* **Task to carry out**
Each line containing the string "overlaid" should be copied out of the entries.

*** Opening Given information ***

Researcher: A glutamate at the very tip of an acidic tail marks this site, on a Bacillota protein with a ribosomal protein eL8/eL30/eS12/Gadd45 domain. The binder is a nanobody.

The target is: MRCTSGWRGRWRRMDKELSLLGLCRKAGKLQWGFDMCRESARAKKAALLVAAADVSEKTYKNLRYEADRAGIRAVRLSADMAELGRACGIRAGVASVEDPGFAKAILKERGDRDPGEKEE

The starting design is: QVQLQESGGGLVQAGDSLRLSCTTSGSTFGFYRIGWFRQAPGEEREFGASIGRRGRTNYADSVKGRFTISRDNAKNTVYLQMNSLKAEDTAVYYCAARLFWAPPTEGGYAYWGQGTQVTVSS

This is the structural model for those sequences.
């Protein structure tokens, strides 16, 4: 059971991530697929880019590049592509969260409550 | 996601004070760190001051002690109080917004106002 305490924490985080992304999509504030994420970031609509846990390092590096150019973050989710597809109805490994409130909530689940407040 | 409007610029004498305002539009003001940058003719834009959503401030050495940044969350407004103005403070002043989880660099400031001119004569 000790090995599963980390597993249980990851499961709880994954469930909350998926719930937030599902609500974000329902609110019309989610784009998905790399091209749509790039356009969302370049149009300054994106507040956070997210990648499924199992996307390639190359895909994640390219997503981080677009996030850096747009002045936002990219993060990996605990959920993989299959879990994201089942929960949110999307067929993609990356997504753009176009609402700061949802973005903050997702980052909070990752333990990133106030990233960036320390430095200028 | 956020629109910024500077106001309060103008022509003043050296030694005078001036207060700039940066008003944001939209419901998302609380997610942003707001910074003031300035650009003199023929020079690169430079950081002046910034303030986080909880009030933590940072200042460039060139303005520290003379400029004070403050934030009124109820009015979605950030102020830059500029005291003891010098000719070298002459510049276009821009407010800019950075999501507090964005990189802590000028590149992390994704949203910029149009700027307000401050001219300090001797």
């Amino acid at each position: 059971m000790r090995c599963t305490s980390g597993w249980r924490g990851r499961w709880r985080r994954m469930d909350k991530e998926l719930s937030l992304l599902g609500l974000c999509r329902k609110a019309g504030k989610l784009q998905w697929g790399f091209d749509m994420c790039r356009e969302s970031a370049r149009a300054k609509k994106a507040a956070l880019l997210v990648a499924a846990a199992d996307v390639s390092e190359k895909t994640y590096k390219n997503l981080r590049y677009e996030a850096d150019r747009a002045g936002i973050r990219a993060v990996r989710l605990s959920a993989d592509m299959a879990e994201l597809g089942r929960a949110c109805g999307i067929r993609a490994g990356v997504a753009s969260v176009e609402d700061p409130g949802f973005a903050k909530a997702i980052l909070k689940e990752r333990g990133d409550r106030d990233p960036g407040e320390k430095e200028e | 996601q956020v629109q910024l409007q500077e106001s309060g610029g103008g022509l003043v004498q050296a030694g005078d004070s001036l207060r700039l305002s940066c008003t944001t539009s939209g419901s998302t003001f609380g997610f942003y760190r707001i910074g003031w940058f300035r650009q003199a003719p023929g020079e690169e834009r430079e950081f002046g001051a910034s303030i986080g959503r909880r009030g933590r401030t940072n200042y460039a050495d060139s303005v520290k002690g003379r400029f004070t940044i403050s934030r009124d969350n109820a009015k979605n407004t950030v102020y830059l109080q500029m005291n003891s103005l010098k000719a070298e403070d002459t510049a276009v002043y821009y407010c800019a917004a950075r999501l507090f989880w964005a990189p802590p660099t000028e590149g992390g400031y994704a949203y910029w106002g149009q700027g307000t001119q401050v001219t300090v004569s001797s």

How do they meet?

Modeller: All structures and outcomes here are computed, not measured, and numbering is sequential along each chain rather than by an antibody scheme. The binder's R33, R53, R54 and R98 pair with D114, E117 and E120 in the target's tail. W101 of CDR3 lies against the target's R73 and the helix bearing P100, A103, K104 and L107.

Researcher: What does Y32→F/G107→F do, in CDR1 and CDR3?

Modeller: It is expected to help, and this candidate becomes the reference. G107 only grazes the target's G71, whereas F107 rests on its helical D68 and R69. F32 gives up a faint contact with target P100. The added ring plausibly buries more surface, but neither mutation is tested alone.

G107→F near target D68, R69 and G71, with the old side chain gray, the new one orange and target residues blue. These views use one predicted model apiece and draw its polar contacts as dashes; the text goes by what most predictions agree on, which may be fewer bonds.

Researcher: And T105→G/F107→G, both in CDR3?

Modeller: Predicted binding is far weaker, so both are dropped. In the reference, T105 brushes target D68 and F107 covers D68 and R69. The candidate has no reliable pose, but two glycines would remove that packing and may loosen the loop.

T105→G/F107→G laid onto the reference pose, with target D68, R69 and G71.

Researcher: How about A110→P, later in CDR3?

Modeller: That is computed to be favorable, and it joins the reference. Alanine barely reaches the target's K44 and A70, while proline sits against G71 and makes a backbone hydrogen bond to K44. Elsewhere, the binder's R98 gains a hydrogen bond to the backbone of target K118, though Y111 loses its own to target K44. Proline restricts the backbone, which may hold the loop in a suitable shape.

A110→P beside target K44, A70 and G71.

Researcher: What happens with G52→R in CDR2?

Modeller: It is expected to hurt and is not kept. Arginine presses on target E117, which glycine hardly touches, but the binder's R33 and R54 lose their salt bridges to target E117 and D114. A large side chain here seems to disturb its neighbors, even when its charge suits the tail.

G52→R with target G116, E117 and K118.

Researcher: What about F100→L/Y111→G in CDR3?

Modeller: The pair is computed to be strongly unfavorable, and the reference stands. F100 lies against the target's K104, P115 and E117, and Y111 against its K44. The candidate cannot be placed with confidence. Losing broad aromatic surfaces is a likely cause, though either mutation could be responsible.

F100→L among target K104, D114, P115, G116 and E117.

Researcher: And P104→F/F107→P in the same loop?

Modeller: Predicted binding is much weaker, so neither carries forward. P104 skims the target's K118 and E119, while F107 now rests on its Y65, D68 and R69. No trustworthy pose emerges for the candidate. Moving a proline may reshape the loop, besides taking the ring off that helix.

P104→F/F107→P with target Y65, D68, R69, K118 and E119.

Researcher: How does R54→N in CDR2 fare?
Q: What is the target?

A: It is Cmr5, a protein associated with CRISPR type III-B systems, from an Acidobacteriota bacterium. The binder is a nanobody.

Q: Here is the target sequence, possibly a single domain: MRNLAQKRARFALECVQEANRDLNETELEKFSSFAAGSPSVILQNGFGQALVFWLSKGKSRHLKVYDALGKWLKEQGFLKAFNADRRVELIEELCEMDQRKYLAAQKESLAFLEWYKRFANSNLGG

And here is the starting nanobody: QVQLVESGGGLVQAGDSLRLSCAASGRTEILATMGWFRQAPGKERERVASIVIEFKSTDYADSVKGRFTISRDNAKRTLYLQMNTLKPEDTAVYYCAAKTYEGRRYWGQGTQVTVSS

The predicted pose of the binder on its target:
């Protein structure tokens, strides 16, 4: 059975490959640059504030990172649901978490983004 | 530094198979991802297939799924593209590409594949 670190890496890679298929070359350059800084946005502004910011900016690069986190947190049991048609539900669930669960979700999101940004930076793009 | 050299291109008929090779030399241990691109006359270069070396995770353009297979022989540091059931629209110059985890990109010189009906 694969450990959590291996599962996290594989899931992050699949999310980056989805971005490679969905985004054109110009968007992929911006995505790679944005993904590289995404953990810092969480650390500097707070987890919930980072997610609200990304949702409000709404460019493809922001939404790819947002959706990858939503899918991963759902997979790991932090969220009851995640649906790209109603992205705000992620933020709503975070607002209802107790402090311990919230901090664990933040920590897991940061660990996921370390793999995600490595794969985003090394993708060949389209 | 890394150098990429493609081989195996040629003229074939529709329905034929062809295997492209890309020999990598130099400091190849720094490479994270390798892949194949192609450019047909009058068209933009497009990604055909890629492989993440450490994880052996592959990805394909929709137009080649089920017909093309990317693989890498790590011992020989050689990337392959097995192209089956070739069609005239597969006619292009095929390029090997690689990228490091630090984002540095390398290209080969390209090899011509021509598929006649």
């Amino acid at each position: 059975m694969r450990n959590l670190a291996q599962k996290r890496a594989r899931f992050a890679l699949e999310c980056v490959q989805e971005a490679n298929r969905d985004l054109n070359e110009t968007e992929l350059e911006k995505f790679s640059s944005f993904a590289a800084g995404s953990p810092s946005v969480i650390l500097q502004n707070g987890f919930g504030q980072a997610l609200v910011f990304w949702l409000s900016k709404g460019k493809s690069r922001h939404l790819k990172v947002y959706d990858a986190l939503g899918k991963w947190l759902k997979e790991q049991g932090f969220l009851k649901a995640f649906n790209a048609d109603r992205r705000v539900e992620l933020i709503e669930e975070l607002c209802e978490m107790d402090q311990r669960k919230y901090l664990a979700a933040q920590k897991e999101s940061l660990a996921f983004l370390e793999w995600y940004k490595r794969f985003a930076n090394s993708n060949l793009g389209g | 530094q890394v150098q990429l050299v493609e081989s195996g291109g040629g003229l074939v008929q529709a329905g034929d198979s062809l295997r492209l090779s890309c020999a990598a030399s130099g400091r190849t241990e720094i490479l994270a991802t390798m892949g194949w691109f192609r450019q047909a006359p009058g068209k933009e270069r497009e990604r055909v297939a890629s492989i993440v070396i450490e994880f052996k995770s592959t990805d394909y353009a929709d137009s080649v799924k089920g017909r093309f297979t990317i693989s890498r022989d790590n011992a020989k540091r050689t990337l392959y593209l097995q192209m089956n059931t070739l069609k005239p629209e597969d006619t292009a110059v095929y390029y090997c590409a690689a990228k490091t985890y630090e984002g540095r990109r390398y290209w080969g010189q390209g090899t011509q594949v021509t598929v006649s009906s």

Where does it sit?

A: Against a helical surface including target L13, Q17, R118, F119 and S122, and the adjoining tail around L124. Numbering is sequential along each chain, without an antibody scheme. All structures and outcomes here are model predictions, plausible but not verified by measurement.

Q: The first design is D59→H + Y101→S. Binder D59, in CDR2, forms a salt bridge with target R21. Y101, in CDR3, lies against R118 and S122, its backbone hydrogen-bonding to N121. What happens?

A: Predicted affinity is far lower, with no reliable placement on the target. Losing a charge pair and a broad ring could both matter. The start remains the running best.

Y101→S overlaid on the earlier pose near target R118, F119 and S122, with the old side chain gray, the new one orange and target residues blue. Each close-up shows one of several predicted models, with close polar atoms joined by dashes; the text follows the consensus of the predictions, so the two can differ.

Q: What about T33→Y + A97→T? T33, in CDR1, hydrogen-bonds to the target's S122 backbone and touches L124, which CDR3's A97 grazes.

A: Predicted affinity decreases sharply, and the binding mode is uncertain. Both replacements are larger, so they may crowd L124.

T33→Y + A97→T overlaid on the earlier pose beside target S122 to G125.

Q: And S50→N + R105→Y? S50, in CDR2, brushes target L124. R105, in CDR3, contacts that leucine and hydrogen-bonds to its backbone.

*** Closing Given information ***

* **Task output**
Y101→S overlaid on the earlier pose near target R118, F119 and S122, with the old side chain gray, the new one orange and target residues blue. Each close-up shows one of several predicted models, with close polar atoms joined by dashes; the text follows the consensus of the predictions, so the two can differ.
T33→Y + A97→T overlaid on the earlier pose beside target S122 to G125.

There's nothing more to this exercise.